Treatment of multiple CPLs remains challenging as surgical excision is usually not possible. Several strategies for leiomyoma-associated pain have been implemented so far. Calcium channel blockers have been predominantly used. However, data on their efficacy are contradictory [1]. Another treatment strategy is based on the destruction of nerve fibres e.g. with the ablative or fractional carbon dioxide (CO2) laser [13]. Recent reports highlight also high efficacy of botulinum toxin type A (BT-A), which reduces muscle contraction and inhibits release of pain mediators including substance P, glutamate and calcitonin gene-related peptide (CGRP) [14]. Other treatment options of leiomyoma-associated pain comprise nifedipine, nitroglycerin, gabapentin, doxazosin, lidocaine, capsaicin and phenoxybenzamine [1].
In conclusion, CPLs are rare tumours with a wide variety of dermoscopic presentations. Early diagnosis of multiple CPLs is of importance as regular assessment for leiomyosarcoma and/or renal cancer should be performed in such cases.
Conflict of interest
Magdalena Żychowska, Joanna Łudzik, Magdalena Szczepanik, Anna Józefiak, Patrycja Niewinna, Agata Drożdżyk, and Elżbieta Ostañska declare no conflict of interest.

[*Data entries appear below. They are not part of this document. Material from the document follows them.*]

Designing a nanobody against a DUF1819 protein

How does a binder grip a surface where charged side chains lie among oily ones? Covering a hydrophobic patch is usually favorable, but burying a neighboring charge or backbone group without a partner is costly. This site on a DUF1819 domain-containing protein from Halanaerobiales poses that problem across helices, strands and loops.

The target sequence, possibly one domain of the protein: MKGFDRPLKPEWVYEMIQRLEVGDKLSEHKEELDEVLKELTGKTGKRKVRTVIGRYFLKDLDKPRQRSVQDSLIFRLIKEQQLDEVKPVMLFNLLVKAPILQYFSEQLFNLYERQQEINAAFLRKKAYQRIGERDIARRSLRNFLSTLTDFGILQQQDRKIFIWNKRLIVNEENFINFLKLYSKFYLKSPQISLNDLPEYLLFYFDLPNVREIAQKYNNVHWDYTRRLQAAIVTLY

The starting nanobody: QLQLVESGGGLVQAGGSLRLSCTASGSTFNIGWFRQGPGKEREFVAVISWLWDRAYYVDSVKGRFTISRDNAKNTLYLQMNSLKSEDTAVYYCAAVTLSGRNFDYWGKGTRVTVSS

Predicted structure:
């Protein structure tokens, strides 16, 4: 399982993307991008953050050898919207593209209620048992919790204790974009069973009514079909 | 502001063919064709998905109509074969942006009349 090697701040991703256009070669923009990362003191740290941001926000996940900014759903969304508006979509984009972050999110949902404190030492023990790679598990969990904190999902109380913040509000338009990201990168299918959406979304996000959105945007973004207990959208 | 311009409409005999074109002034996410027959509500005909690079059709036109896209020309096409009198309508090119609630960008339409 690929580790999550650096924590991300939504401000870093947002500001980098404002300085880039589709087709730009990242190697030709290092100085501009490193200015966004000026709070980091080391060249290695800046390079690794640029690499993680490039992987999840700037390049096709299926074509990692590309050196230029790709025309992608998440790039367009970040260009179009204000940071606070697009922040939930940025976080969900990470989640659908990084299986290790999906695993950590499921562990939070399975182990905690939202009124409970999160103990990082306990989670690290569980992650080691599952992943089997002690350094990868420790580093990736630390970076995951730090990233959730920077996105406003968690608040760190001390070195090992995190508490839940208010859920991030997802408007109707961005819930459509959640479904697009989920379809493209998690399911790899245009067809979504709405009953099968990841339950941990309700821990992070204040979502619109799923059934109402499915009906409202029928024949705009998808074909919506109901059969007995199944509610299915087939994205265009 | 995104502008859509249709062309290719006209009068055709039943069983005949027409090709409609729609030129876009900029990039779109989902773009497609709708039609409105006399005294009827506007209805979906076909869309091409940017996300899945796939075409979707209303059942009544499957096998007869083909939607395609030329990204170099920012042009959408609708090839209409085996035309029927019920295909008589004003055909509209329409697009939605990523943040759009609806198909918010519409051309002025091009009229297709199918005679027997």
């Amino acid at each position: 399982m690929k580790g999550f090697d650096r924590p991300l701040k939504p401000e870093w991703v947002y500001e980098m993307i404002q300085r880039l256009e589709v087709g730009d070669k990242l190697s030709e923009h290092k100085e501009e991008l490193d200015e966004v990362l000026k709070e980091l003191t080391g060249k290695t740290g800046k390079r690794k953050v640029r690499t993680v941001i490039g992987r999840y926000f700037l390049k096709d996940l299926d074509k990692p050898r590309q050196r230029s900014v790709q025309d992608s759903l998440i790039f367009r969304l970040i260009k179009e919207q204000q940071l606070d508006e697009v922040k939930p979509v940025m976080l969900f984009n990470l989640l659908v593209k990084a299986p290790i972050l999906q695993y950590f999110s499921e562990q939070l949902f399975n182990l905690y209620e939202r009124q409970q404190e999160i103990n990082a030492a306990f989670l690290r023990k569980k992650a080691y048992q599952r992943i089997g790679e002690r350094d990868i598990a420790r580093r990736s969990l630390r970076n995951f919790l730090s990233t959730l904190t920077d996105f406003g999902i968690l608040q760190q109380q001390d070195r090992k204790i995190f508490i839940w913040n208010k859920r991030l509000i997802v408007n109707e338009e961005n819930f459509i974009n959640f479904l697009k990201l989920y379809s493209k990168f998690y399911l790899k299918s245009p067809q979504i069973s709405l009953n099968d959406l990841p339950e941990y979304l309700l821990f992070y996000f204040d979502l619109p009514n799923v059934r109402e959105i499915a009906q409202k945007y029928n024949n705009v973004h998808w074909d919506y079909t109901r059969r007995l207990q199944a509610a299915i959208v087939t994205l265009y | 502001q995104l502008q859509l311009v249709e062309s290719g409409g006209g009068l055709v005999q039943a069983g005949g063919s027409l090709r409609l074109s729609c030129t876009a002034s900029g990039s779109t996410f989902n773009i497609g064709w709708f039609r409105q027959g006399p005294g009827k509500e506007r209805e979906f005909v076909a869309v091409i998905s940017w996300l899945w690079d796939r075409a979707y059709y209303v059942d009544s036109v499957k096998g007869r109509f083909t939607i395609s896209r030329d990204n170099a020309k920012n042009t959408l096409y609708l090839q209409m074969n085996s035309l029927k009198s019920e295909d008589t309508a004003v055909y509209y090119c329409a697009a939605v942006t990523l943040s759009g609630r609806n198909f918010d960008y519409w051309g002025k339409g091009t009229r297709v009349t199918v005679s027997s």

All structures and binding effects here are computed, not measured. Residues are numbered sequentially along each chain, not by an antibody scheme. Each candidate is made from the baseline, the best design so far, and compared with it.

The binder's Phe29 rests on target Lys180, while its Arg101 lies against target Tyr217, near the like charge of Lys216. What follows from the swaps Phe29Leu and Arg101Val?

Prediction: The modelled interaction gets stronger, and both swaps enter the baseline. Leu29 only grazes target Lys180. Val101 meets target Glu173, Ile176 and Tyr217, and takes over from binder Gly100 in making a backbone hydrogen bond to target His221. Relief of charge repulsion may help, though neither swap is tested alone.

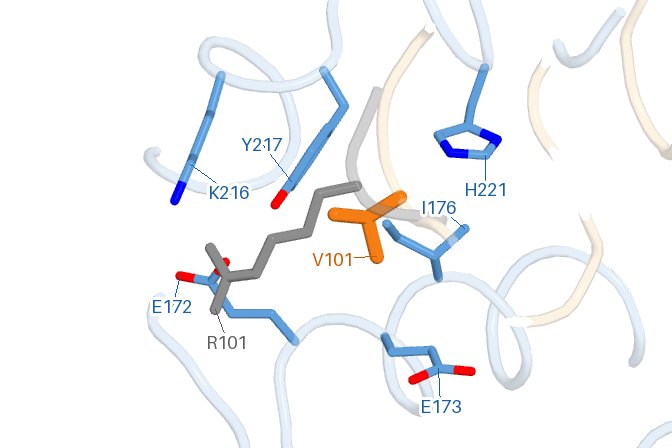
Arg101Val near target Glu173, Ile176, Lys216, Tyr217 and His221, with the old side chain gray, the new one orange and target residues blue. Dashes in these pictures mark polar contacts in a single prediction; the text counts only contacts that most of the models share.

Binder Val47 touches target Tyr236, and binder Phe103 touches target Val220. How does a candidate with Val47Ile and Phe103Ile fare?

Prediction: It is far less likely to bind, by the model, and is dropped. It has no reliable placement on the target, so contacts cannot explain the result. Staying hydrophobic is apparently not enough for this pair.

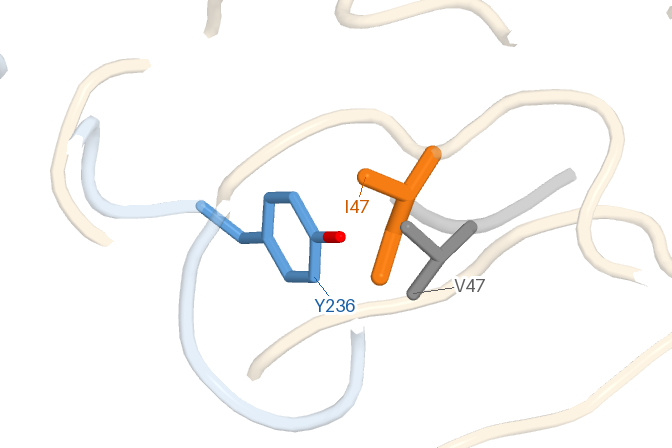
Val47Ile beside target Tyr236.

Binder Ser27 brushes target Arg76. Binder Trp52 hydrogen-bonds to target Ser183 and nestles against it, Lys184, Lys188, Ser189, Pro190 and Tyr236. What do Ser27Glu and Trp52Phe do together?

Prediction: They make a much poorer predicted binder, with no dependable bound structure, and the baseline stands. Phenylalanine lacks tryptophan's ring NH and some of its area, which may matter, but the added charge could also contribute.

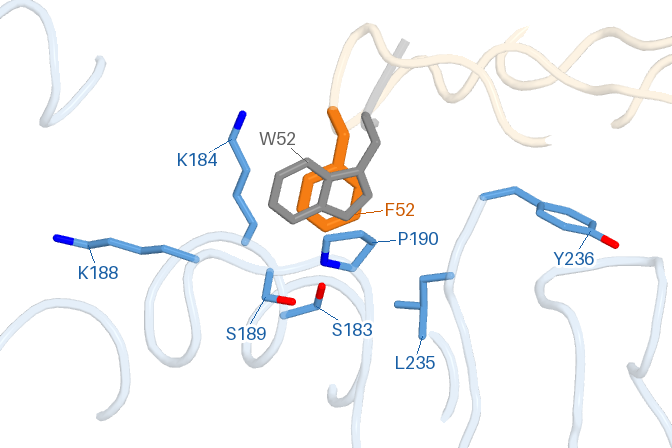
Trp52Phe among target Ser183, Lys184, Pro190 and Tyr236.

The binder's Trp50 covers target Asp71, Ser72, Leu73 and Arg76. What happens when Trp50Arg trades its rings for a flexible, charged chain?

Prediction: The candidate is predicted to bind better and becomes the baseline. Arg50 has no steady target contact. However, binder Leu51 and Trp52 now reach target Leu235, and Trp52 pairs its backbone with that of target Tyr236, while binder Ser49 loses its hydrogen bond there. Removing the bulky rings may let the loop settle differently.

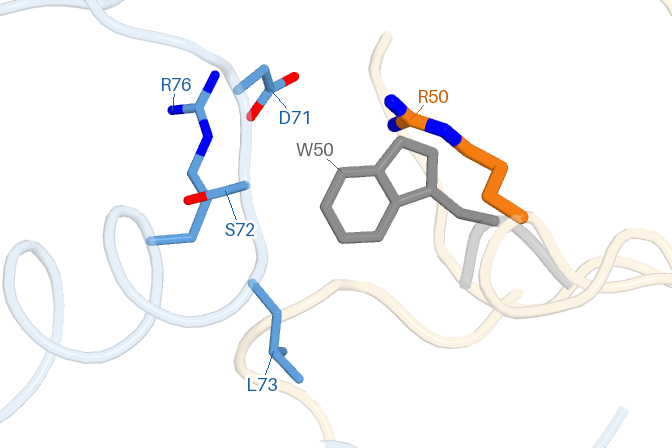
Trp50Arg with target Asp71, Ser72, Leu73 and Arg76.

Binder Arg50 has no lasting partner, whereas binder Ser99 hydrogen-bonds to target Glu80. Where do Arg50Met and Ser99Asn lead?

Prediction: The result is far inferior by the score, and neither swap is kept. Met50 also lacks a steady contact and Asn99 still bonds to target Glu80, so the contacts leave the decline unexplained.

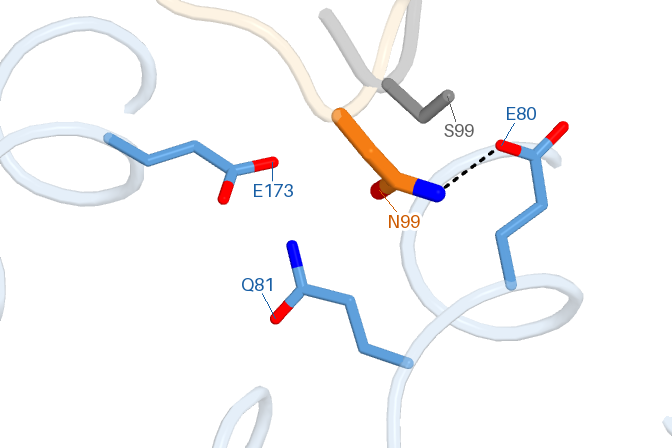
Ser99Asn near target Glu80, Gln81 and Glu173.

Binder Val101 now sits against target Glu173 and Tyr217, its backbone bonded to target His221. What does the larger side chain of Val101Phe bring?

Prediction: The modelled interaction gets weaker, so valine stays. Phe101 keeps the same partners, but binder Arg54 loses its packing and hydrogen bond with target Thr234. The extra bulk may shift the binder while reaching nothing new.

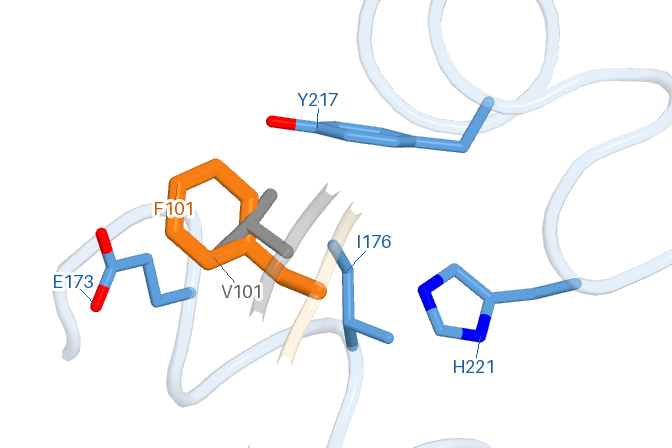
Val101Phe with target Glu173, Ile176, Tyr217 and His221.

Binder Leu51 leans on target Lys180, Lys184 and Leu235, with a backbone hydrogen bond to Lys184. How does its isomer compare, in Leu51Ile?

Adam Reich has worked as a consultant or speaker for AbbVie, Bioderma, Celgene, Chema Elektromet, Eli Lilly, Galderma, Janssen, Leo Pharma, Medac, Menlo Therapeutics, Novartis, Pierre-Fabre, Sandoz, and Trevi, and participated as the Principal Investigator or a Subinvestigator in clinical trials sponsored by AbbVie, Drug Delivery Solutions Ltd, Galderma, Genentech, Janssen, Kymab Limited, Leo Pharma, Menlo Therapeutics, MetrioPharm, MSD, Novartis, Pfizer, and Trevi.